Dr. Kwon’s three-year study, “Biomarkers for Crossing the Translational Divide in Acute Spinal Cord Injury” recently received $3-million in funding from Brain Canada as a Multi-Investigator Research Initiative (MIRI) grant. The study assembles expertise in proteomics, metabolomics, lipidomics, genomics, analytical chemistry, computer science, bioinformatics, biostatistics, and data management. The multi-disciplinary team includes individuals from the University of British Columbia, University of Victoria, University of Alberta, the PROOF Centre of Excellence, the Translational Genomics Research Institute and the Rick Hansen Institute, in addition to a team of spine surgeons across Canada.
“We have a great team of spine surgeon collaborators at centres across Canada who are collecting extremely valuable samples of spinal fluid and blood from patients who have had an acute SCI,” says Dr. Kwon.
“To get the most of these samples we will employ very complex analytical platforms, and having world-class expertise at all of those levels is key.

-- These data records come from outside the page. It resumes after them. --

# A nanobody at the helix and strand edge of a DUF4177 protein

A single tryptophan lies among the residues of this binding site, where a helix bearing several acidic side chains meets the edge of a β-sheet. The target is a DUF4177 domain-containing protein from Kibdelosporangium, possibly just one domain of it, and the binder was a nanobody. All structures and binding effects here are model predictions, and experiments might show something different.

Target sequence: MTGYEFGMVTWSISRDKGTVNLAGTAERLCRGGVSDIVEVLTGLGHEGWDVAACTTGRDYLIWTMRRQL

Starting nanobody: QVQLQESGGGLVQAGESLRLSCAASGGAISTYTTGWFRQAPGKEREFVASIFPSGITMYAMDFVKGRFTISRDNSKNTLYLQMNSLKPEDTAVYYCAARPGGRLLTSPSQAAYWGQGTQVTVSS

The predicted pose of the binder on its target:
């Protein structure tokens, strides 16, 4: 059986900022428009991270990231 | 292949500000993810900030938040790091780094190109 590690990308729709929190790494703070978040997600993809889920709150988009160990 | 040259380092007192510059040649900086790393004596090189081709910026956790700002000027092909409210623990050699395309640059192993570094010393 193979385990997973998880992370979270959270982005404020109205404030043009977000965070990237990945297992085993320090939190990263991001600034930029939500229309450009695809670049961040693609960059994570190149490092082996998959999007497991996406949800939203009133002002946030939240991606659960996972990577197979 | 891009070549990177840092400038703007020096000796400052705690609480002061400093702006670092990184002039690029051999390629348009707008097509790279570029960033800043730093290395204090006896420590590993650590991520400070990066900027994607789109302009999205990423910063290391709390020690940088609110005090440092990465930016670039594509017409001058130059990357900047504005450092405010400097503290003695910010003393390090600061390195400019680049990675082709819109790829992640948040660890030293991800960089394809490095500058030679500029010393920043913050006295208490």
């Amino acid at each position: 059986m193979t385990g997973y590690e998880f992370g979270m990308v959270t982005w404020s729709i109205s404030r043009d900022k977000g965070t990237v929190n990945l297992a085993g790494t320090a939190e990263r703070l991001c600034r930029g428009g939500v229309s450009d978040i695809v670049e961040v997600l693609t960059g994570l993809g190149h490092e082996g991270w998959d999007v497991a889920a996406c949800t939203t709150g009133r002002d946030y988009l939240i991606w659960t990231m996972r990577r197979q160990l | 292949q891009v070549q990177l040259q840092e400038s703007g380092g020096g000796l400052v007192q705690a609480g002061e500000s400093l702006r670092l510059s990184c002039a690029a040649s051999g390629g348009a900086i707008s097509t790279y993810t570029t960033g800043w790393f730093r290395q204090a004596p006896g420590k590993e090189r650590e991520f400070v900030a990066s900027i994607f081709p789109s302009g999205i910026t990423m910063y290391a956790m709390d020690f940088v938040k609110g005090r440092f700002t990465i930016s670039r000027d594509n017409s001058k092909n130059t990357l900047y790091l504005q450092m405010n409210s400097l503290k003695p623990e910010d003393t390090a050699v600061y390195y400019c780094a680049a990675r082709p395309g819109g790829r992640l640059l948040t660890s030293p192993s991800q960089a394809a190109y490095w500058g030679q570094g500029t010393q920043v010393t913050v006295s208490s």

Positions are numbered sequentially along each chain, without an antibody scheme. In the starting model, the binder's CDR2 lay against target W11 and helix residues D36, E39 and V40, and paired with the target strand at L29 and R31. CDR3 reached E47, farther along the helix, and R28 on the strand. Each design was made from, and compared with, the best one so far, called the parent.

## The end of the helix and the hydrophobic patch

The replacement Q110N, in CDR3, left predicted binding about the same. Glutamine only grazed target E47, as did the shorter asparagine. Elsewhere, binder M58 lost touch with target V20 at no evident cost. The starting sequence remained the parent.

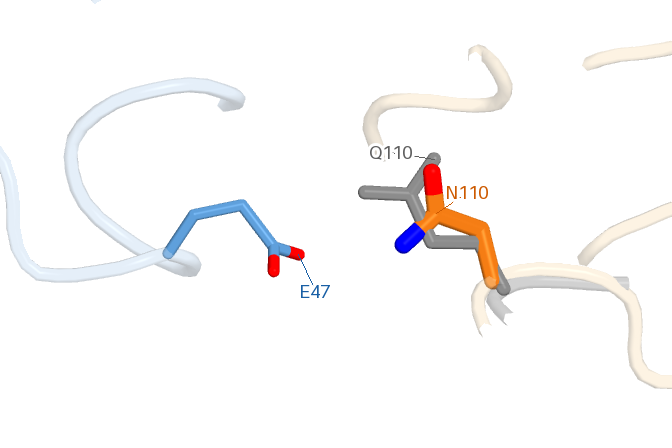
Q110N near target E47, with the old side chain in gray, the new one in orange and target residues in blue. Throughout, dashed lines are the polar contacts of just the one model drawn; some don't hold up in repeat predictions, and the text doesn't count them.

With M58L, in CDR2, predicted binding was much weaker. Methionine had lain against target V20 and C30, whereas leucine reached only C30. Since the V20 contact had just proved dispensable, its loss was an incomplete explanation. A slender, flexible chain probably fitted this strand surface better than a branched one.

Nobody else in the world has this collection of human samples, so we want top-level people doing the analysis.”
The study’s objectives are threefold: first, to expand currently limited knowledge of what is actually happening biologically in the spinal cords of human SCI patients; second, to establish biomarkers that identify severity of injury to the spinal cord; and third, to create biomarker linkages with an intermediary model where novel therapies can be developed for eventual human clinical trials.
“Investigating what is really going on in the human spinal cord after injury, establishing biomarkers of injury, and developing a useful intermediary model would advance our field’s efforts to more effectively develop and validate novel therapies for SCI, ” explains Dr. Kwon. “We’re trying to establish the pipeline to help facilitate the evolution of treatments from bench to bedside.”